Libertarians have argued that the only way to prevent such abuses is to reduce the power of the federal government itself — abolishing unaccountable federal agencies, scaling back the administrative state, cutting spending — and to restore the balance of powers by reining in the executive. This path has generally been treated as hopelessly naïve at best, and morally suspect at worst.
Each of the major parties has pulled away from the libertarian elements of their coalitions (small-government, free-market types for the Republicans and civil libertarians for the Democrats), preferring instead the instant gratification of grasping power and wielding it as aggressively as possible for the period they hold it. Libertarian voices have gradually gone quiet in the halls of the capital — bullied into silence, primaried out or resigning in despair.
Yet it has never been more obvious that the grab-and-grow approach to power is a destructive and self-defeating way to conduct politics.
Read the rest here.
Honestly, I was somewhat surprised (pleasantly) to see something like this on the op-ed page of the NY Times.

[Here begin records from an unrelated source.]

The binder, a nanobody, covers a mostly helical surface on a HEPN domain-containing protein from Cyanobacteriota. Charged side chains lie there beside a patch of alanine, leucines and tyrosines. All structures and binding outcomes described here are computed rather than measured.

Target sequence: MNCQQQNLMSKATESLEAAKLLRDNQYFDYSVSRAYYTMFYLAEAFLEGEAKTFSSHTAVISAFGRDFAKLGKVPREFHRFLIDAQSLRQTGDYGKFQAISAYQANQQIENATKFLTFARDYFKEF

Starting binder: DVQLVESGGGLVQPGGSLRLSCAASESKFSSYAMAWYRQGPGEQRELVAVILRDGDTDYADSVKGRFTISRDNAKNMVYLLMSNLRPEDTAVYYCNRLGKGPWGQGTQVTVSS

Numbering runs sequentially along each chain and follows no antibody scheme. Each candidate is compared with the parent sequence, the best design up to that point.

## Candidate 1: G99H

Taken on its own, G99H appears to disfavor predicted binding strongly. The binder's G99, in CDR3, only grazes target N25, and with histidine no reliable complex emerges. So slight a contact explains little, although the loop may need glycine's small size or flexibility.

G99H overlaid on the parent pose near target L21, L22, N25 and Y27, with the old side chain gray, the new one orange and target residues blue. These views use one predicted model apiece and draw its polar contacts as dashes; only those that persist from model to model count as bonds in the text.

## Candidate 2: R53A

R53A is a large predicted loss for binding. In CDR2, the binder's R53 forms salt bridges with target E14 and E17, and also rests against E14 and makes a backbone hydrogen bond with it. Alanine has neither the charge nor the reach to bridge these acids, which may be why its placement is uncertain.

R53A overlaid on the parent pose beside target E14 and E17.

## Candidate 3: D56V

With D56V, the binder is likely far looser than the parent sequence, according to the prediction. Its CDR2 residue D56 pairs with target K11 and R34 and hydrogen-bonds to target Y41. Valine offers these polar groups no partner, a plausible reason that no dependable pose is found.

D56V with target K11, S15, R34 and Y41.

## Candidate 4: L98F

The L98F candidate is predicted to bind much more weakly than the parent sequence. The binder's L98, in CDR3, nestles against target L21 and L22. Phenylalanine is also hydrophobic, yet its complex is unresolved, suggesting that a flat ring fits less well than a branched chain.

(Note: I just noticed that I accidentally linked the wrong page. The link has been updated. Grrr.)
6 comments:
I am a libertarian at heart, but a weakness of the Libertarian position is that they don't understand that the streets need to be paved. If you want to have vigorous commerce, then it is necessary build & maintain canals, railroads, highways etc.
OT, but:
Democrats - we do need voter ID.
Republicans - allowing law enforcement to wear masks is un-American.
I have long considered myself a constitutional conservative and pragmatic libertarian. But libertarianism is all over the place depending on who is writing the definition. With apologies to Will Rogers... "I don't belong to an organized political party. I'm a libertarian."
Points where I tend to disagree with conventional libertarianism... I'm pro-life. Abortion violates one of the cardinal precepts of libertarianism. "Don't hurt other people or try to take their stuff." I think the isolationism common among libertarians is naive to the point of being dangerous. Liberty does not exist in a vacuum and it is constantly under threat. The idea that if we ignore the rest of the world, they will ignore us and leave us alone is too stupid for words. Liberty is never owned. It's being rented, the rent is variable, and its always due. Sometimes it can be damned expensive. Freedom is not free.
Libertarianism is about minimal government, not necessarily no government. And on the whole idea of roads being paved, even in a stateless society, you would still have them. The question the libertarian asks is "Why does the STATE have to do that job?"
More about ICE misbehavior - has everyone completely forgotten what happened at Kent State?
Better said. I, too, am a constitutional conservative. To me libertarianism is not so much about you get to do whatever you want, it is more about the freedoms available when one takes personal responsibility seriously.